God forbid, I thought, but what I said — shouted, practically — was, “A booth, if that’s okay with you. Be a little easier to talk.”
He nodded. “Sweetheart,” he said to Melissa/Desirée, “could you excuse us for a fe
w minutes? We need to talk a little shop.” She mimed a smooch at him, waved her fingertips at me, and sashayed away in her short dress and tall heels.
Sinclair led us to a booth in a far corner of the room, mercifully far from the stage. As soon as we were seated, a pretty brunette — not as young as the two twentysomething dancers — came to take our drink order.

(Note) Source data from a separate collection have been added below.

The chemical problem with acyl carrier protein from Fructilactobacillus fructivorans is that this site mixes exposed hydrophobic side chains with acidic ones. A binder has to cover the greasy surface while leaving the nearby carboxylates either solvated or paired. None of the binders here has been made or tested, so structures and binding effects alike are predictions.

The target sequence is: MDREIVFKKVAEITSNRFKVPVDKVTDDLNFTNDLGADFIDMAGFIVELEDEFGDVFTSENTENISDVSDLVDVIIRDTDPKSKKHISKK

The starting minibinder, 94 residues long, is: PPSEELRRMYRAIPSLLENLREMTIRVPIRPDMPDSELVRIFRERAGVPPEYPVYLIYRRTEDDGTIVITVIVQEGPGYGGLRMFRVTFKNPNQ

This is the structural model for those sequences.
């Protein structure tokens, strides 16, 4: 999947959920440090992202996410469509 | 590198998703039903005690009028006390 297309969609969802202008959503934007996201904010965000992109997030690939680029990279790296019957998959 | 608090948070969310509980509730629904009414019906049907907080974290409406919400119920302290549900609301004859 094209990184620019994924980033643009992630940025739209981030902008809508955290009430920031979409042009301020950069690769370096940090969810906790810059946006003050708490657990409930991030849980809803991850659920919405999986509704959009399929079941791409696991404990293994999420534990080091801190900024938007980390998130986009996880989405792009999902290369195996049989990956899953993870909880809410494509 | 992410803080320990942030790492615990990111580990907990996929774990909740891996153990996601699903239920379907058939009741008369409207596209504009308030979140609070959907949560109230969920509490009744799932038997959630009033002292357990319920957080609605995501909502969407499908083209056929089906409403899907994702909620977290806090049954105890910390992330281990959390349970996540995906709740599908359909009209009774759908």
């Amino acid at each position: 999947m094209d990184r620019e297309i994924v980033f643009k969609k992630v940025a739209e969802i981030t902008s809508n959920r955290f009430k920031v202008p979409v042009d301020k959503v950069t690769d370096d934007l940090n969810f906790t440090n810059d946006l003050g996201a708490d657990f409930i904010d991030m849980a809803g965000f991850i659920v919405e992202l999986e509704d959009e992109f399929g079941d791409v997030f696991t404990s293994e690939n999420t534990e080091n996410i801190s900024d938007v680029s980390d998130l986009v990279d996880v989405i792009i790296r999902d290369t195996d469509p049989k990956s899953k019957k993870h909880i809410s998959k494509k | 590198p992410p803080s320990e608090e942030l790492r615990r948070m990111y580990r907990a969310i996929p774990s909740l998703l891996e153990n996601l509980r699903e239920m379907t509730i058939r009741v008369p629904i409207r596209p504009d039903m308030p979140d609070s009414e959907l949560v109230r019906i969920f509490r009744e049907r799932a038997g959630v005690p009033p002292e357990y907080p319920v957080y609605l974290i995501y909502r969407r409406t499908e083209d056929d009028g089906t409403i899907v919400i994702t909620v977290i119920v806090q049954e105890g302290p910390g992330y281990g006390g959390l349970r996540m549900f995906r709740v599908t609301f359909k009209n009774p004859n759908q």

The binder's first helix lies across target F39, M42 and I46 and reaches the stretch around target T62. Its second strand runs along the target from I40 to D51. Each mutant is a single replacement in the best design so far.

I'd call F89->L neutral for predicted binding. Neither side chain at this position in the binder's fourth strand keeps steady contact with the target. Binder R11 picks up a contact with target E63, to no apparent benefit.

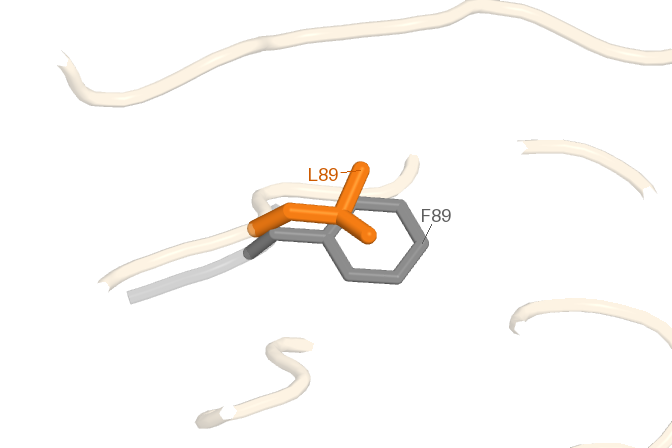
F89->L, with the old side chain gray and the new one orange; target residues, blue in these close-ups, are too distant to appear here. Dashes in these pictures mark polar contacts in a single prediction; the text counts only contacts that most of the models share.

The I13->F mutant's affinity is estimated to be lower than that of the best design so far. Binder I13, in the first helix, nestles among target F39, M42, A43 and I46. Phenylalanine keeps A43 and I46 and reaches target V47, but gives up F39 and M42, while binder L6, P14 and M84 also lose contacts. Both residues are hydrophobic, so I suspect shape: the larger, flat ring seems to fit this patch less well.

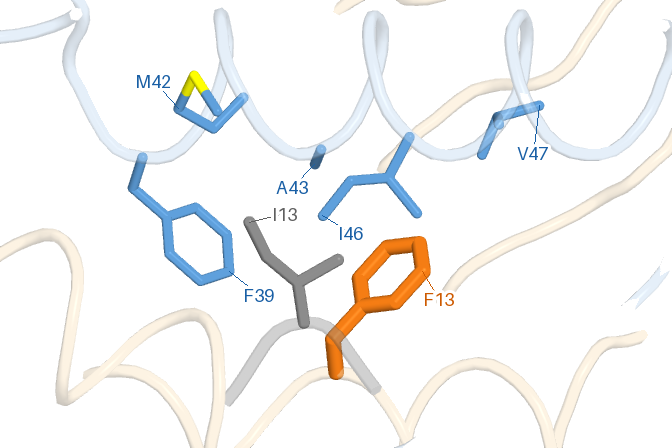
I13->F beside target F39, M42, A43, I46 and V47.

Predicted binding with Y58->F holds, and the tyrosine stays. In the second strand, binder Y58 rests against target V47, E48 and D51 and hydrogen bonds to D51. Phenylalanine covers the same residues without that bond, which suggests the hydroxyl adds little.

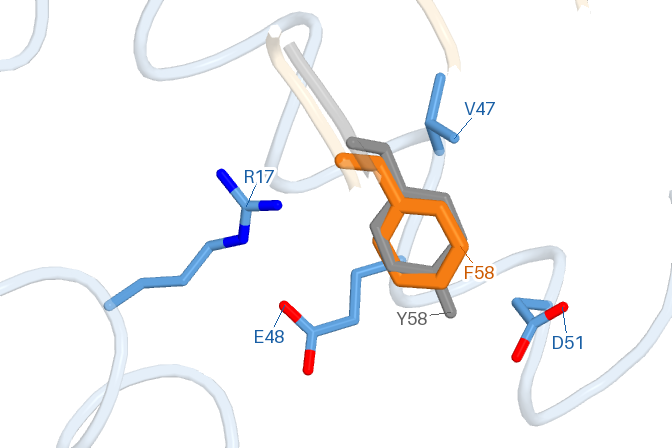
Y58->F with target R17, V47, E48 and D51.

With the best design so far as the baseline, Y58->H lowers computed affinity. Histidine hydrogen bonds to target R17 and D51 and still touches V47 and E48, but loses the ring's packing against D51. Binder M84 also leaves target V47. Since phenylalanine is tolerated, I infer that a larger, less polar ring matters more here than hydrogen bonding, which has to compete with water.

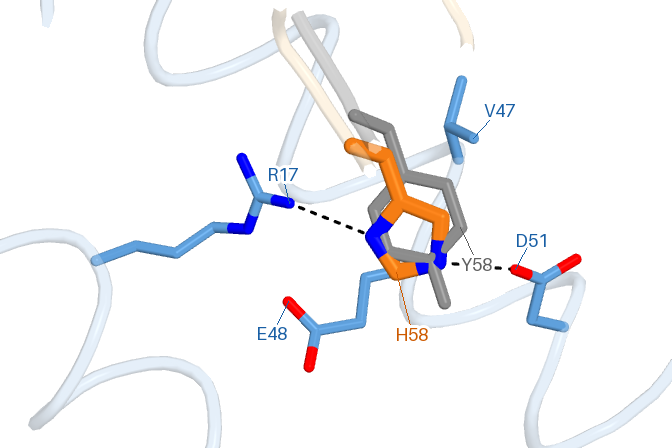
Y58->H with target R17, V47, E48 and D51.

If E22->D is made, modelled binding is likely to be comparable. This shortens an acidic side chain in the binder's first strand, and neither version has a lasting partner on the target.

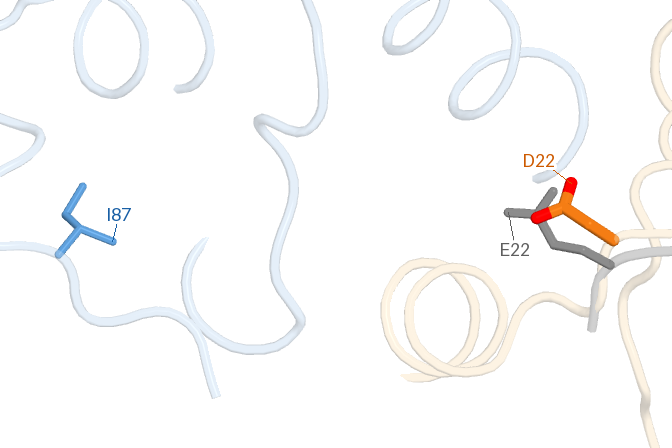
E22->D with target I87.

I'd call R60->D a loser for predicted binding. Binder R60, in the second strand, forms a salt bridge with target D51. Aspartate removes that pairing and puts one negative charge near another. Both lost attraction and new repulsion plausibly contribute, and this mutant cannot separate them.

She wore a simple white blouse, a straight gray skirt that reached below her knees, and a pair of wire-rimmed reading glasses. Her hair was pinned back in a loose bun, skewered by a #2 wooden pencil. Despite how completely clichéd the costume was, I found the librarian-waitress far more attractive than I’d found either of the topless, gyrating dancers.
Sinclair ordered a scotch, a single-malt whose name I didn’t know and probably couldn’t pronounce. He lifted an eyebrow at me when I ordered a Diet Coke. “I don’t drink alcohol,” I explained across the table. “I have Ménière’s disease — occasional spells of vertigo — so I’m pretty careful to steer clear of dizziness.”
He nodded, looking slightly amused. “Think of all the money you’ve saved by not drinking. If I didn’t love scotch so much, I’d be a billionaire.” His gaze drifted from me to the redhead on stage, then back to me again. “Did you go hear Faust’s talk this afternoon?”
I nodded.
“What’d you think?”
“I thought it was interesting, especially the stuff about nanomaterials and tissue scaffolds for bone and cartilage. Sounds like five or ten years from now we’ll be able to limp into the doctor’s office and sprint out an hour later with a rebuilt knee.”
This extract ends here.